Was I supposed to kiss him now? Or did he expect me to change the subject? This was the perfect moment for me to deliver some sexy one-liner that would have him swooning, except I can never think up sexy one-liners in the moment (my sexy one-liners always seem to fall into the I can't sleep at 4:00 a.m., oh wait, that's what I should have said category).
"I'm pretty sure Gizmo wants to sleep on my bed," Orion Broderick said.
"I don't think you have any grounds to say that."
"Why don't I put her down and see what she thinks?"
"You're biasing her." But I followed them into his bedroom, newly redesigned, and watched as he tenderly settled the dog in the spot she'd been in before I forced her to go outside and she nearly ran away.
She immediately curled up and went to sleep.
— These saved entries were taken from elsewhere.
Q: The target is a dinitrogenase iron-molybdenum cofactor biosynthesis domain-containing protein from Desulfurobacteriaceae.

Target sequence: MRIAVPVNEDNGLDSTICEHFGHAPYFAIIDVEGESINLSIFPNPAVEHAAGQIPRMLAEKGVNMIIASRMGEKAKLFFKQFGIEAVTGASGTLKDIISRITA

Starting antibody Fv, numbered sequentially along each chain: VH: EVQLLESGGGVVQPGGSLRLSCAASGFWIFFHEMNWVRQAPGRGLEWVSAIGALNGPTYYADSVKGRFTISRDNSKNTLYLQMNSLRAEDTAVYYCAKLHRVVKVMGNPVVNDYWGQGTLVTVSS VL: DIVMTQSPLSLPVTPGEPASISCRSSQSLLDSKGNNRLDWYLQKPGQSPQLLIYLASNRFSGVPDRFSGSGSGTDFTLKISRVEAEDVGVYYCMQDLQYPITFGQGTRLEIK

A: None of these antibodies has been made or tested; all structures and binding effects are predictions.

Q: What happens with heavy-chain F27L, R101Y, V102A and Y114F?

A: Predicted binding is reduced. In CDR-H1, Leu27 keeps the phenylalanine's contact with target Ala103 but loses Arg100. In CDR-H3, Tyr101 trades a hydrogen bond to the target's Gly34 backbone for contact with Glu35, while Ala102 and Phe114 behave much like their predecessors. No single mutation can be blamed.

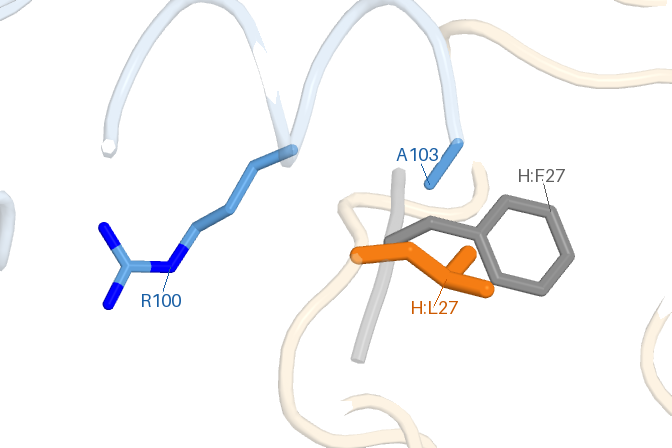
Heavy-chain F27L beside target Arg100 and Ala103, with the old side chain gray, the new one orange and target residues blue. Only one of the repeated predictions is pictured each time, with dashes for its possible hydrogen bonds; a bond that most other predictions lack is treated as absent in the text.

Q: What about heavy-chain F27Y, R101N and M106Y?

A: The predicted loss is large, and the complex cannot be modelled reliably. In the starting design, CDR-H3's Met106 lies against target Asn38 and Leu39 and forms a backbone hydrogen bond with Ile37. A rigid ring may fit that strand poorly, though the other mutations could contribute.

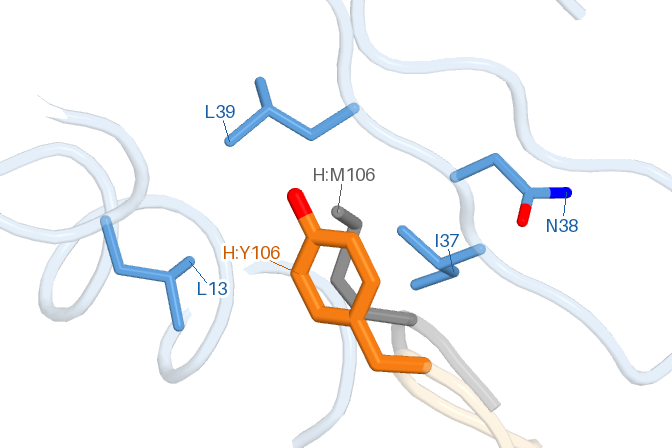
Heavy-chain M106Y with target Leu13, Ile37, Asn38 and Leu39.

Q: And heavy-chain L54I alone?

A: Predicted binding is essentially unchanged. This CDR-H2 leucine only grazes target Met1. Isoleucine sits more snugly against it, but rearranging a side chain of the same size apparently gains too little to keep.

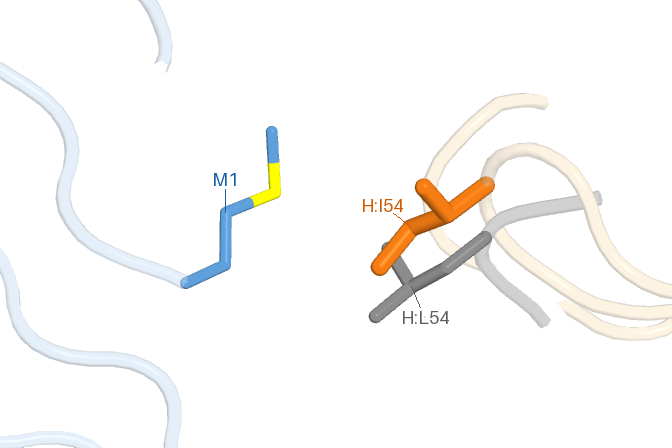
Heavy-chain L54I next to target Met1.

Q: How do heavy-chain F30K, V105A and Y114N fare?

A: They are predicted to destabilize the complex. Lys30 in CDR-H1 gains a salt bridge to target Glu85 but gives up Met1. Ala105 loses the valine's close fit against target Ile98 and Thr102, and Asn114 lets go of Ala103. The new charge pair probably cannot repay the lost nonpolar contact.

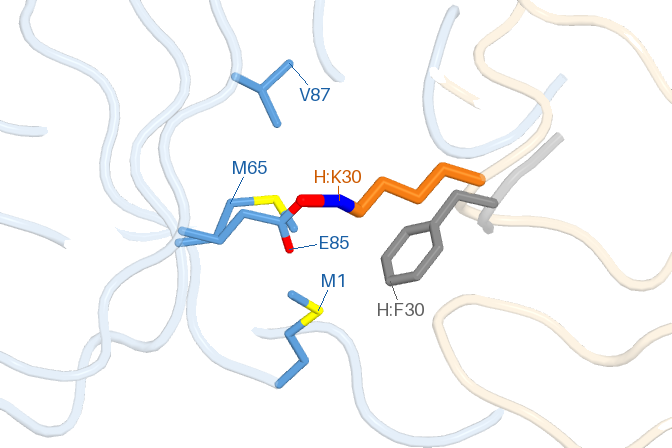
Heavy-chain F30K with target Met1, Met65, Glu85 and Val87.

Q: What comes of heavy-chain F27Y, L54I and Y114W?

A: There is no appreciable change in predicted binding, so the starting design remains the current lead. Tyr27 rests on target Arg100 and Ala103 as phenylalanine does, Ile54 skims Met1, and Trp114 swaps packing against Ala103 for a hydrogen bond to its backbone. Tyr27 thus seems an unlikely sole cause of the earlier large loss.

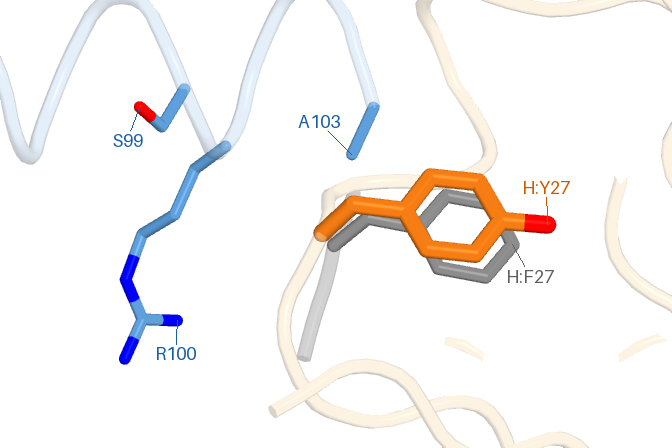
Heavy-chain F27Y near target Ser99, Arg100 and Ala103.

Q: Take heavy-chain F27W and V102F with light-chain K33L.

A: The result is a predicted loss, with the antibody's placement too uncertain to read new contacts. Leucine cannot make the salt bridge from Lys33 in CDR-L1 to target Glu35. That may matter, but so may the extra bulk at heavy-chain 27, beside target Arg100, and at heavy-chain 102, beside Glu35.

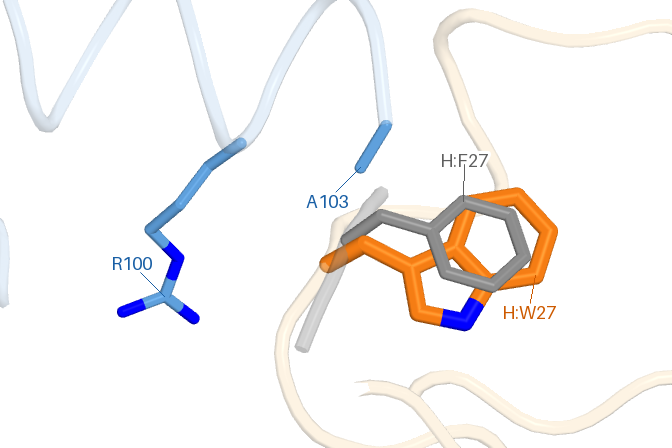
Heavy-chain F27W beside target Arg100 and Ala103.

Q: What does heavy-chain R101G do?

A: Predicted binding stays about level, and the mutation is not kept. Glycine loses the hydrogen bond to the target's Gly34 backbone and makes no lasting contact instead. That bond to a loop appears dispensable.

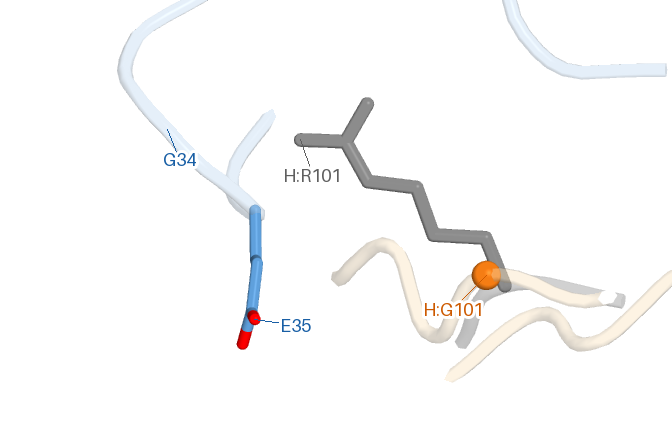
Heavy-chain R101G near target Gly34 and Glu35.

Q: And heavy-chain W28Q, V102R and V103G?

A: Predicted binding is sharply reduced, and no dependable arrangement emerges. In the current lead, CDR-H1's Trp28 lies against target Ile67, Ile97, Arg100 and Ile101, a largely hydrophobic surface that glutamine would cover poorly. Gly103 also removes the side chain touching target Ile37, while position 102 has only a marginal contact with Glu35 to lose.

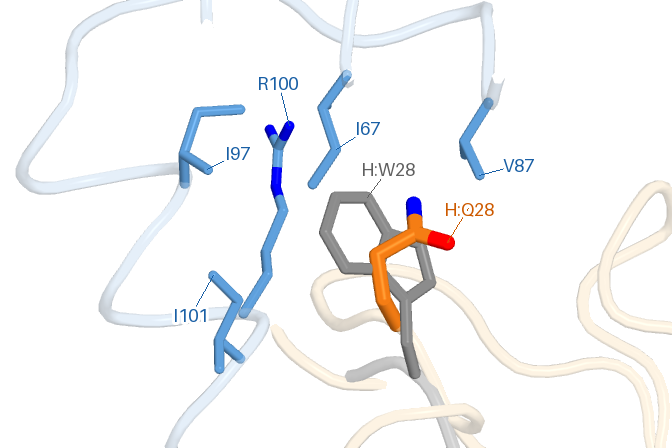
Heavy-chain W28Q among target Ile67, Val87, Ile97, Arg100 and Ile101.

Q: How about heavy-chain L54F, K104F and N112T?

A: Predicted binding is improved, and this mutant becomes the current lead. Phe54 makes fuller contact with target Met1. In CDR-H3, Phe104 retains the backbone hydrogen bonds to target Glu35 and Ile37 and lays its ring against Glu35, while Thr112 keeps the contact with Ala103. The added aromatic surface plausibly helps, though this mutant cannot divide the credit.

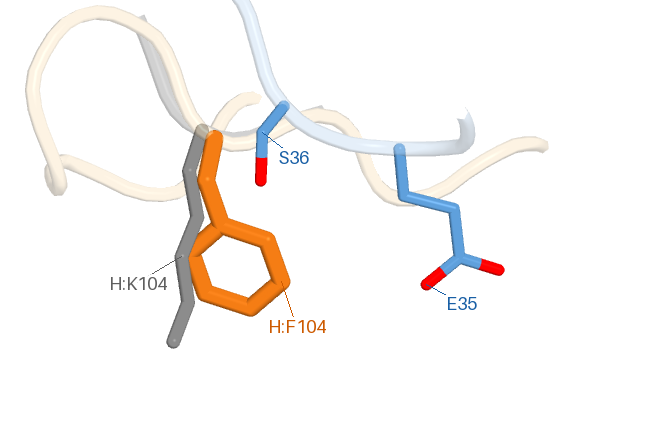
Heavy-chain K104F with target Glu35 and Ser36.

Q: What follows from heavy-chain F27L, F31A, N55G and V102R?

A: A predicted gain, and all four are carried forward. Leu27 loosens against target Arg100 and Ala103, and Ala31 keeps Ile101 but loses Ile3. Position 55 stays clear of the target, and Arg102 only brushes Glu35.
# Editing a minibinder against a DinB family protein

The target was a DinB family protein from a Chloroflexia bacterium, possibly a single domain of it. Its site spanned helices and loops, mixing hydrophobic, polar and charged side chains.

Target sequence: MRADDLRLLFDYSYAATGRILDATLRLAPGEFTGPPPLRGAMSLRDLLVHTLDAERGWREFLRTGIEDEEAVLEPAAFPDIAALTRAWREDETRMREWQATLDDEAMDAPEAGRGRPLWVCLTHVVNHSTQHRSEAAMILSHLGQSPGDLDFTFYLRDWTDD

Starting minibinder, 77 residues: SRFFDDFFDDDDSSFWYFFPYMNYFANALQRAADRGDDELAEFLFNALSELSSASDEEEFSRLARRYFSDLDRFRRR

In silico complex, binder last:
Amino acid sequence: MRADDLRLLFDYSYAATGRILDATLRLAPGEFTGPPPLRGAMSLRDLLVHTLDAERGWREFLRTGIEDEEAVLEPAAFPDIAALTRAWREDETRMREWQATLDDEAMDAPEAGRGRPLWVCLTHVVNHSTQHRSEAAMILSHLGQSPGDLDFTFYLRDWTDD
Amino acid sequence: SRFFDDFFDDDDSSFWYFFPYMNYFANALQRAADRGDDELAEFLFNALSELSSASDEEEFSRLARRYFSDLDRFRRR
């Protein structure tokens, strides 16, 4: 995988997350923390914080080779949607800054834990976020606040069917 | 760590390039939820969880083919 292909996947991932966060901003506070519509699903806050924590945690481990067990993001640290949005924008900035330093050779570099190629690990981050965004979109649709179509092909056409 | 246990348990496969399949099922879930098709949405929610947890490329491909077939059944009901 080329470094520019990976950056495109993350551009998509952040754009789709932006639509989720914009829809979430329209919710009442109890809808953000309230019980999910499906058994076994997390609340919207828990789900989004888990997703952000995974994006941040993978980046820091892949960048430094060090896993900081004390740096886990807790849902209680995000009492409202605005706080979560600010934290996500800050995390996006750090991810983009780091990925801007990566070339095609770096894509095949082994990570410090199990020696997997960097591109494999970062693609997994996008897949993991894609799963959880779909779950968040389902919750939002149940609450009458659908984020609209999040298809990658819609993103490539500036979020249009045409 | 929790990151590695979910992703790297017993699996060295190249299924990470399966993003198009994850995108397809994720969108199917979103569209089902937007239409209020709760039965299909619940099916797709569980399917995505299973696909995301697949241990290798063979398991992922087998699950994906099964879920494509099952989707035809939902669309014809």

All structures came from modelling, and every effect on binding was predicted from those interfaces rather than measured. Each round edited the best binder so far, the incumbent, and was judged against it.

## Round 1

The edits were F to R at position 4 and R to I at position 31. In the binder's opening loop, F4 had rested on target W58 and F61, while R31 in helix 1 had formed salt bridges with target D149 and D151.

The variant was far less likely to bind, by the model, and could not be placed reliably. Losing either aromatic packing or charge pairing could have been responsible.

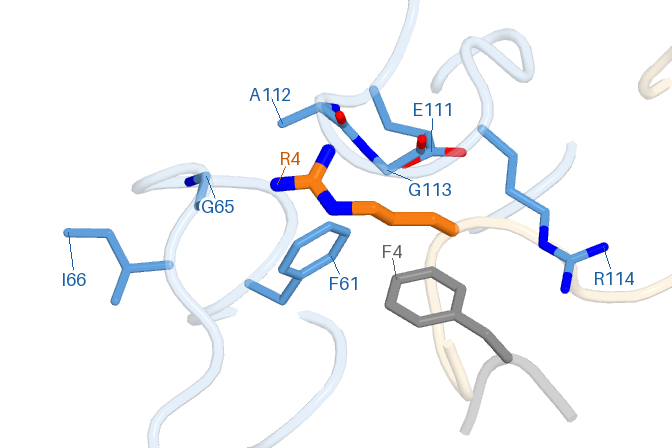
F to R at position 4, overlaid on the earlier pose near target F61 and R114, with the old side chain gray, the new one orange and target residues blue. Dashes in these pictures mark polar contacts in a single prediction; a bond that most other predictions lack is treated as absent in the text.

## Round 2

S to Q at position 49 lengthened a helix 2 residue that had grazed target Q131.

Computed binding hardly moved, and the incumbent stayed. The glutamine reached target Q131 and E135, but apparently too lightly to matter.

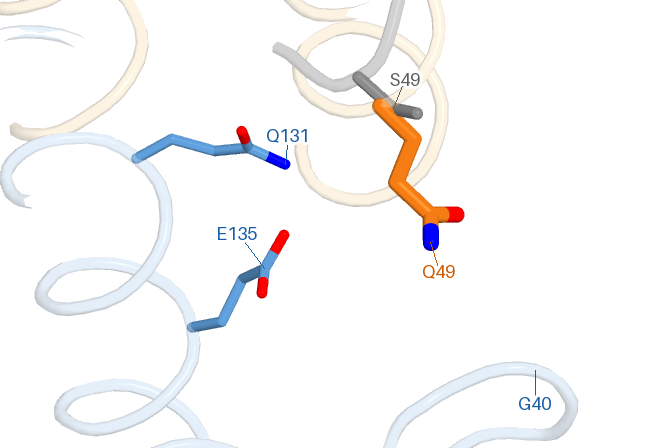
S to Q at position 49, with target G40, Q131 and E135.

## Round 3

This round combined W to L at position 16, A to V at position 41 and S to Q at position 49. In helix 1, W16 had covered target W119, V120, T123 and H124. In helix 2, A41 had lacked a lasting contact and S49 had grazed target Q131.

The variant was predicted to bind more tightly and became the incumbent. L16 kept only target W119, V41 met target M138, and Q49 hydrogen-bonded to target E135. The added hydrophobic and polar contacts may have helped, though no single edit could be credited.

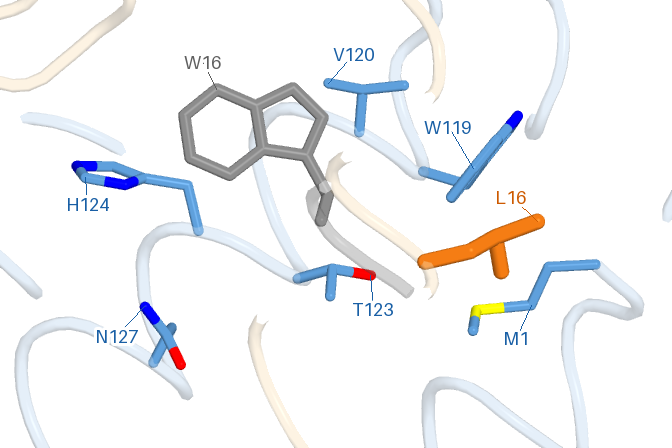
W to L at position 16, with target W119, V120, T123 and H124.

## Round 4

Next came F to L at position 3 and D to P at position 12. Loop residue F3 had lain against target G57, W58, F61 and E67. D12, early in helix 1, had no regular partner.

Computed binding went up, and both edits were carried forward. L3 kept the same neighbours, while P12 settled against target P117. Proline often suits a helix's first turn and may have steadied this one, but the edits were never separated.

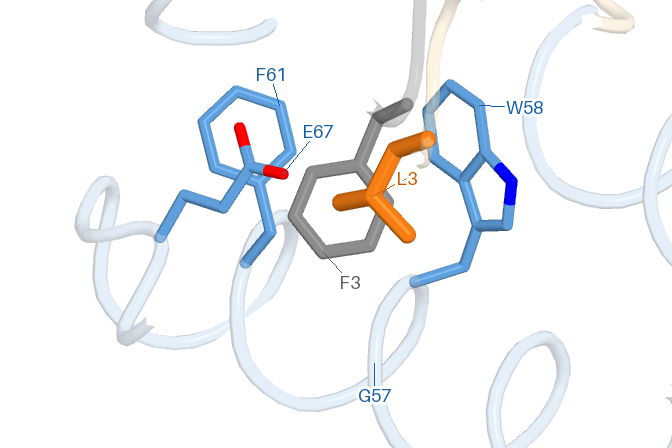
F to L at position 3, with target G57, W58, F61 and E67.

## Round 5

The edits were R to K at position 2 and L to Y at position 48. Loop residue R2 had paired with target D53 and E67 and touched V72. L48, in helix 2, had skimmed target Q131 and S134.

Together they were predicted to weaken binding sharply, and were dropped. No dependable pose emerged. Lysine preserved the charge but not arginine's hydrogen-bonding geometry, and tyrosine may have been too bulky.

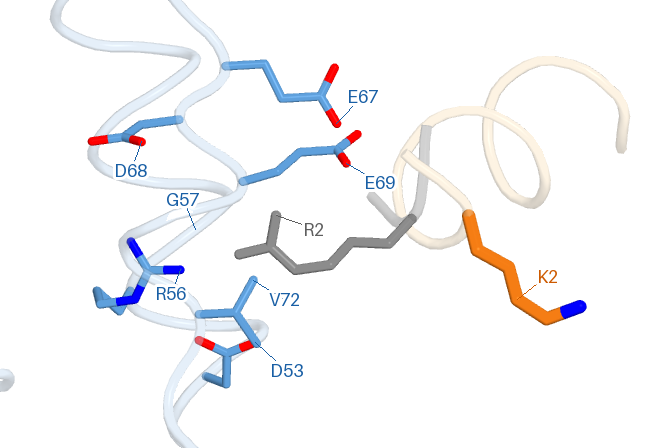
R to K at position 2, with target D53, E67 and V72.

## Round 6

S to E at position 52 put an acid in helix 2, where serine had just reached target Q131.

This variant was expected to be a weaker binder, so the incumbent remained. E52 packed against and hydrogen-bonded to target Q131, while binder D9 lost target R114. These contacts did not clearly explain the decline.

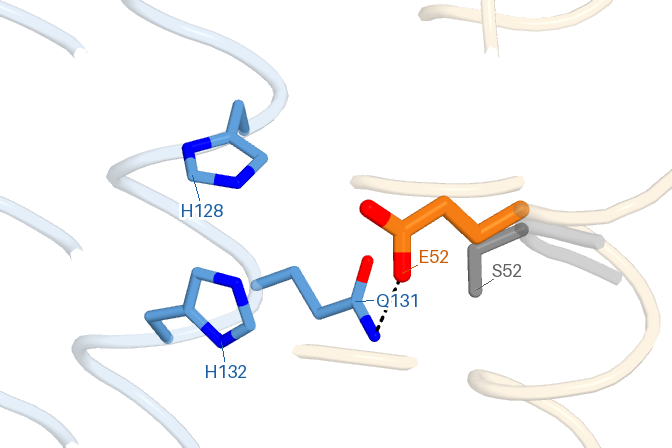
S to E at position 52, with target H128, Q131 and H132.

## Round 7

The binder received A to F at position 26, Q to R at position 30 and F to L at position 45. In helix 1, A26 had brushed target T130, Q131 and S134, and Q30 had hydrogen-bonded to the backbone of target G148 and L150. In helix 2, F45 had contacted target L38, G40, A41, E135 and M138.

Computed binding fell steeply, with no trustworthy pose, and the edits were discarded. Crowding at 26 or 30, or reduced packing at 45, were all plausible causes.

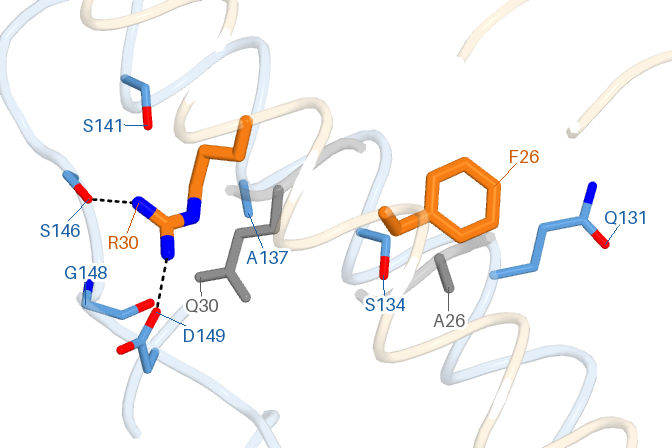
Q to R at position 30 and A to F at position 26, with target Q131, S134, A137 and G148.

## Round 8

Traitor. I saved you. Twice! Though it was hard to hold anything against her, really, because the bed, now covered in two quilts with a third folded at the foot, looked amazing. And so much more like a real person lived there.
When I looked up from Scraps, Orion was looking at me. I gulped. "Hi."
"Hey."
"So we sorta kissed, did you catch that?"
"I kissed you and then you kissed me."
"Is there a difference?"
He shrugged. "I think so. Past a certain point, you no longer feel like there's a directionality to it."
Which seemed to beg the question about whether we should, you know, empirically explore that theory.
He stepped closer. "I meant a lot of what I said to you. Not all of it. But a lot of it."
"I know. I really want to explain, I know you don't have to listen, I know I'm not entitled to that, but—"
"Des."
I shut up. "Yeah?"
"Can I kiss you again?"
"Fuck yes. Please. Yes."
And that is how it happened. Or at least how it began. With a statement and a question.
And then an awful lot of kissing. Among other things.